PROBLEM:
Restate the following entries exactly, including every line.

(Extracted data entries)
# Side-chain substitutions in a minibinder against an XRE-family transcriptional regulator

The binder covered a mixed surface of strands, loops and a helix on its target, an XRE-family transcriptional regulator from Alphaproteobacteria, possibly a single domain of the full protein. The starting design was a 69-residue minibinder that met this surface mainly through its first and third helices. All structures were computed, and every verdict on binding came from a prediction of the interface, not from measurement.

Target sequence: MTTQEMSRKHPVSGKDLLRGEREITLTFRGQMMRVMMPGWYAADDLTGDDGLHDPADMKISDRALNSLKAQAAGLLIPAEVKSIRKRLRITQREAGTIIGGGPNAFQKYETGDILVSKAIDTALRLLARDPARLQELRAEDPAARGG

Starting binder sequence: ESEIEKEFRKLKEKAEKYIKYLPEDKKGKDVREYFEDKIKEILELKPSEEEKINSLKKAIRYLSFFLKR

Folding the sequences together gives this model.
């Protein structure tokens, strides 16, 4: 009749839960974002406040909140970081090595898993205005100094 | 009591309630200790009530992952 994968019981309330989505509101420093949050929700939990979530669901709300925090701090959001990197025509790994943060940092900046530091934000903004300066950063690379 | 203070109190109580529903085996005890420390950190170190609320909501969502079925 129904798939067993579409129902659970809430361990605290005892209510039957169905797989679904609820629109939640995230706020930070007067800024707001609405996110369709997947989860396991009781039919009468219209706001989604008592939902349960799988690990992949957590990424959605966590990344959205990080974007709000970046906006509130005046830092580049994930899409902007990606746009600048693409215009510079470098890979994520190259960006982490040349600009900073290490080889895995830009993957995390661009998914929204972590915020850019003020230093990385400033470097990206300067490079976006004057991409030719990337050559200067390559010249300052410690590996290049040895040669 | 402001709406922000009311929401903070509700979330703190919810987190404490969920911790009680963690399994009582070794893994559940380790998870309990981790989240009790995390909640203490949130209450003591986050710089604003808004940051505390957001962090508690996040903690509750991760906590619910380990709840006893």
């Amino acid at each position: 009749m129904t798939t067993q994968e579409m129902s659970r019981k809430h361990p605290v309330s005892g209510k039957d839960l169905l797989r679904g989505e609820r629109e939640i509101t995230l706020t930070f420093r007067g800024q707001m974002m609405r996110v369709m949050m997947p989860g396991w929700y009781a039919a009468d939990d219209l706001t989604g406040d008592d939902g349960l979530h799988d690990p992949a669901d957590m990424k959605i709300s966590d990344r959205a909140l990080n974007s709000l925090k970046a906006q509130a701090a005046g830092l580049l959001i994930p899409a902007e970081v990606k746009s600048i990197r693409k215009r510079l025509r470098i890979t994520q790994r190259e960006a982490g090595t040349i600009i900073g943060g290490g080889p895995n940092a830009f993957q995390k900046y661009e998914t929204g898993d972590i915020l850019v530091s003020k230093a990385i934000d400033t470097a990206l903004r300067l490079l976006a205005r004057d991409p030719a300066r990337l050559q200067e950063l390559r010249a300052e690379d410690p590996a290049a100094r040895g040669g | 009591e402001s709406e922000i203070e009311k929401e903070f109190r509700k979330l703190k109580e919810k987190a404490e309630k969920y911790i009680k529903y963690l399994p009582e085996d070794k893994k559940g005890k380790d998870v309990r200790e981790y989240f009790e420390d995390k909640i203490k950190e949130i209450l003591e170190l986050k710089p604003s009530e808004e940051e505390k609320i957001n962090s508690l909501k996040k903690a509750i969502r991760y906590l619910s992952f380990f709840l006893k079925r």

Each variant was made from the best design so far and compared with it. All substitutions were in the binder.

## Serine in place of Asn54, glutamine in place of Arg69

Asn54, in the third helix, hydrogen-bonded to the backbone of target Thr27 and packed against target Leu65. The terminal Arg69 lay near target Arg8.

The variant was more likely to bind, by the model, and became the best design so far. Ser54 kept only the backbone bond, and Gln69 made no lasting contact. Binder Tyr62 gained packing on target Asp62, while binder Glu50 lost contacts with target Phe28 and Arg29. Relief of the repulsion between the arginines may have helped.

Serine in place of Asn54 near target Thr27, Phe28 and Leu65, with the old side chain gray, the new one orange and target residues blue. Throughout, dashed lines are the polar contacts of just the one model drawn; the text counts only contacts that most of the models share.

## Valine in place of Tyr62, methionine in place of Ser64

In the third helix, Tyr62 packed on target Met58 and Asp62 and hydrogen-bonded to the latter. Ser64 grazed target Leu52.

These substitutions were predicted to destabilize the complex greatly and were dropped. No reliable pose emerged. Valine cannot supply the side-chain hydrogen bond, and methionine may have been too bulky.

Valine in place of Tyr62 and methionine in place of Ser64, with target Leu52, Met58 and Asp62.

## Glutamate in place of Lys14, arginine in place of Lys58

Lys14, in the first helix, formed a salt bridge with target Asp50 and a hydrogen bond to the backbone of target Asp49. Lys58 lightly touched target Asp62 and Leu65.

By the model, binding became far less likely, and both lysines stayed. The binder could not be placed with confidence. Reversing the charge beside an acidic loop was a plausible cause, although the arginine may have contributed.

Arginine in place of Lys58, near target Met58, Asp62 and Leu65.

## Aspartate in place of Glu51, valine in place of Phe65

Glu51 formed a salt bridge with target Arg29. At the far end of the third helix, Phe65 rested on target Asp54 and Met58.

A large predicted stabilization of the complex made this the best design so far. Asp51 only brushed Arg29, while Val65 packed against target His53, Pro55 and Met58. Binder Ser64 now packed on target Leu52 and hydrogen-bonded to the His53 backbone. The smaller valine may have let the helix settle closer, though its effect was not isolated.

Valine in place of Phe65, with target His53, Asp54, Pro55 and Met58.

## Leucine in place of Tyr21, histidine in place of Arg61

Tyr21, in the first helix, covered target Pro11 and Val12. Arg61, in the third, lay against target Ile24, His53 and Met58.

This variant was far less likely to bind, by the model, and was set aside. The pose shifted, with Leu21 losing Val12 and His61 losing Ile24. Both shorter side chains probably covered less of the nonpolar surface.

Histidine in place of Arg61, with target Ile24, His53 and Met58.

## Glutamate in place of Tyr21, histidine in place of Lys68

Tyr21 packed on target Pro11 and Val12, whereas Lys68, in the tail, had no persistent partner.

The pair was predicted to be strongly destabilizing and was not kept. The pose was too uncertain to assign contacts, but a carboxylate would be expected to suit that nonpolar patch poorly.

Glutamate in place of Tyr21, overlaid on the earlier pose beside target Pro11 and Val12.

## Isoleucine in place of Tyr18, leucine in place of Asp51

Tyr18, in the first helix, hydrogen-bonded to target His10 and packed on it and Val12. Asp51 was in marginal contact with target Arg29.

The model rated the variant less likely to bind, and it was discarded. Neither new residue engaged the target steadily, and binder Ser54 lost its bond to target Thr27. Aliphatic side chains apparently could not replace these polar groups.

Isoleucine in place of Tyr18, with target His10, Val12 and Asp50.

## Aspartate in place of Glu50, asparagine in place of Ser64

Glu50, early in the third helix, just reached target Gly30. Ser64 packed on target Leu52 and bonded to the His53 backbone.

ANSWER SECTION:
# Side-chain substitutions in a minibinder against an XRE-family transcriptional regulator

The binder covered a mixed surface of strands, loops and a helix on its target, an XRE-family transcriptional regulator from Alphaproteobacteria, possibly a single domain of the full protein. The starting design was a 69-residue minibinder that met this surface mainly through its first and third helices. All structures were computed, and every verdict on binding came from a prediction of the interface, not from measurement.

Target sequence: MTTQEMSRKHPVSGKDLLRGEREITLTFRGQMMRVMMPGWYAADDLTGDDGLHDPADMKISDRALNSLKAQAAGLLIPAEVKSIRKRLRITQREAGTIIGGGPNAFQKYETGDILVSKAIDTALRLLARDPARLQELRAEDPAARGG

Starting binder sequence: ESEIEKEFRKLKEKAEKYIKYLPEDKKGKDVREYFEDKIKEILELKPSEEEKINSLKKAIRYLSFFLKR

Folding the sequences together gives this model.
């Protein structure tokens, strides 16, 4: 009749839960974002406040909140970081090595898993205005100094 | 009591309630200790009530992952 994968019981309330989505509101420093949050929700939990979530669901709300925090701090959001990197025509790994943060940092900046530091934000903004300066950063690379 | 203070109190109580529903085996005890420390950190170190609320909501969502079925 129904798939067993579409129902659970809430361990605290005892209510039957169905797989679904609820629109939640995230706020930070007067800024707001609405996110369709997947989860396991009781039919009468219209706001989604008592939902349960799988690990992949957590990424959605966590990344959205990080974007709000970046906006509130005046830092580049994930899409902007990606746009600048693409215009510079470098890979994520190259960006982490040349600009900073290490080889895995830009993957995390661009998914929204972590915020850019003020230093990385400033470097990206300067490079976006004057991409030719990337050559200067390559010249300052410690590996290049040895040669 | 402001709406922000009311929401903070509700979330703190919810987190404490969920911790009680963690399994009582070794893994559940380790998870309990981790989240009790995390909640203490949130209450003591986050710089604003808004940051505390957001962090508690996040903690509750991760906590619910380990709840006893």
């Amino acid at each position: 009749m129904t798939t067993q994968e579409m129902s659970r019981k809430h361990p605290v309330s005892g209510k039957d839960l169905l797989r679904g989505e609820r629109e939640i509101t995230l706020t930070f420093r007067g800024q707001m974002m609405r996110v369709m949050m997947p989860g396991w929700y009781a039919a009468d939990d219209l706001t989604g406040d008592d939902g349960l979530h799988d690990p992949a669901d957590m990424k959605i709300s966590d990344r959205a909140l990080n974007s709000l925090k970046a906006q509130a701090a005046g830092l580049l959001i994930p899409a902007e970081v990606k746009s600048i990197r693409k215009r510079l025509r470098i890979t994520q790994r190259e960006a982490g090595t040349i600009i900073g943060g290490g080889p895995n940092a830009f993957q995390k900046y661009e998914t929204g898993d972590i915020l850019v530091s003020k230093a990385i934000d400033t470097a990206l903004r300067l490079l976006a205005r004057d991409p030719a300066r990337l050559q200067e950063l390559r010249a300052e690379d410690p590996a290049a100094r040895g040669g | 009591e402001s709406e922000i203070e009311k929401e903070f109190r509700k979330l703190k109580e919810k987190a404490e309630k969920y911790i009680k529903y963690l399994p009582e085996d070794k893994k559940g005890k380790d998870v309990r200790e981790y989240f009790e420390d995390k909640i203490k950190e949130i209450l003591e170190l986050k710089p604003s009530e808004e940051e505390k609320i957001n962090s508690l909501k996040k903690a509750i969502r991760y906590l619910s992952f380990f709840l006893k079925r």

Each variant was made from the best design so far and compared with it. All substitutions were in the binder.

## Serine in place of Asn54, glutamine in place of Arg69

Asn54, in the third helix, hydrogen-bonded to the backbone of target Thr27 and packed against target Leu65. The terminal Arg69 lay near target Arg8.

The variant was more likely to bind, by the model, and became the best design so far. Ser54 kept only the backbone bond, and Gln69 made no lasting contact. Binder Tyr62 gained packing on target Asp62, while binder Glu50 lost contacts with target Phe28 and Arg29. Relief of the repulsion between the arginines may have helped.

Serine in place of Asn54 near target Thr27, Phe28 and Leu65, with the old side chain gray, the new one orange and target residues blue. Throughout, dashed lines are the polar contacts of just the one model drawn; the text counts only contacts that most of the models share.

## Valine in place of Tyr62, methionine in place of Ser64

In the third helix, Tyr62 packed on target Met58 and Asp62 and hydrogen-bonded to the latter. Ser64 grazed target Leu52.

These substitutions were predicted to destabilize the complex greatly and were dropped. No reliable pose emerged. Valine cannot supply the side-chain hydrogen bond, and methionine may have been too bulky.

Valine in place of Tyr62 and methionine in place of Ser64, with target Leu52, Met58 and Asp62.

## Glutamate in place of Lys14, arginine in place of Lys58

Lys14, in the first helix, formed a salt bridge with target Asp50 and a hydrogen bond to the backbone of target Asp49. Lys58 lightly touched target Asp62 and Leu65.

By the model, binding became far less likely, and both lysines stayed. The binder could not be placed with confidence. Reversing the charge beside an acidic loop was a plausible cause, although the arginine may have contributed.

Arginine in place of Lys58, near target Met58, Asp62 and Leu65.

## Aspartate in place of Glu51, valine in place of Phe65

Glu51 formed a salt bridge with target Arg29. At the far end of the third helix, Phe65 rested on target Asp54 and Met58.

A large predicted stabilization of the complex made this the best design so far. Asp51 only brushed Arg29, while Val65 packed against target His53, Pro55 and Met58. Binder Ser64 now packed on target Leu52 and hydrogen-bonded to the His53 backbone. The smaller valine may have let the helix settle closer, though its effect was not isolated.

Valine in place of Phe65, with target His53, Asp54, Pro55 and Met58.

## Leucine in place of Tyr21, histidine in place of Arg61

Tyr21, in the first helix, covered target Pro11 and Val12. Arg61, in the third, lay against target Ile24, His53 and Met58.

This variant was far less likely to bind, by the model, and was set aside. The pose shifted, with Leu21 losing Val12 and His61 losing Ile24. Both shorter side chains probably covered less of the nonpolar surface.

Histidine in place of Arg61, with target Ile24, His53 and Met58.

## Glutamate in place of Tyr21, histidine in place of Lys68

Tyr21 packed on target Pro11 and Val12, whereas Lys68, in the tail, had no persistent partner.

The pair was predicted to be strongly destabilizing and was not kept. The pose was too uncertain to assign contacts, but a carboxylate would be expected to suit that nonpolar patch poorly.

Glutamate in place of Tyr21, overlaid on the earlier pose beside target Pro11 and Val12.

## Isoleucine in place of Tyr18, leucine in place of Asp51

Tyr18, in the first helix, hydrogen-bonded to target His10 and packed on it and Val12. Asp51 was in marginal contact with target Arg29.

The model rated the variant less likely to bind, and it was discarded. Neither new residue engaged the target steadily, and binder Ser54 lost its bond to target Thr27. Aliphatic side chains apparently could not replace these polar groups.

Isoleucine in place of Tyr18, with target His10, Val12 and Asp50.

## Aspartate in place of Glu50, asparagine in place of Ser64

Glu50, early in the third helix, just reached target Gly30. Ser64 packed on target Leu52 and bonded to the His53 backbone.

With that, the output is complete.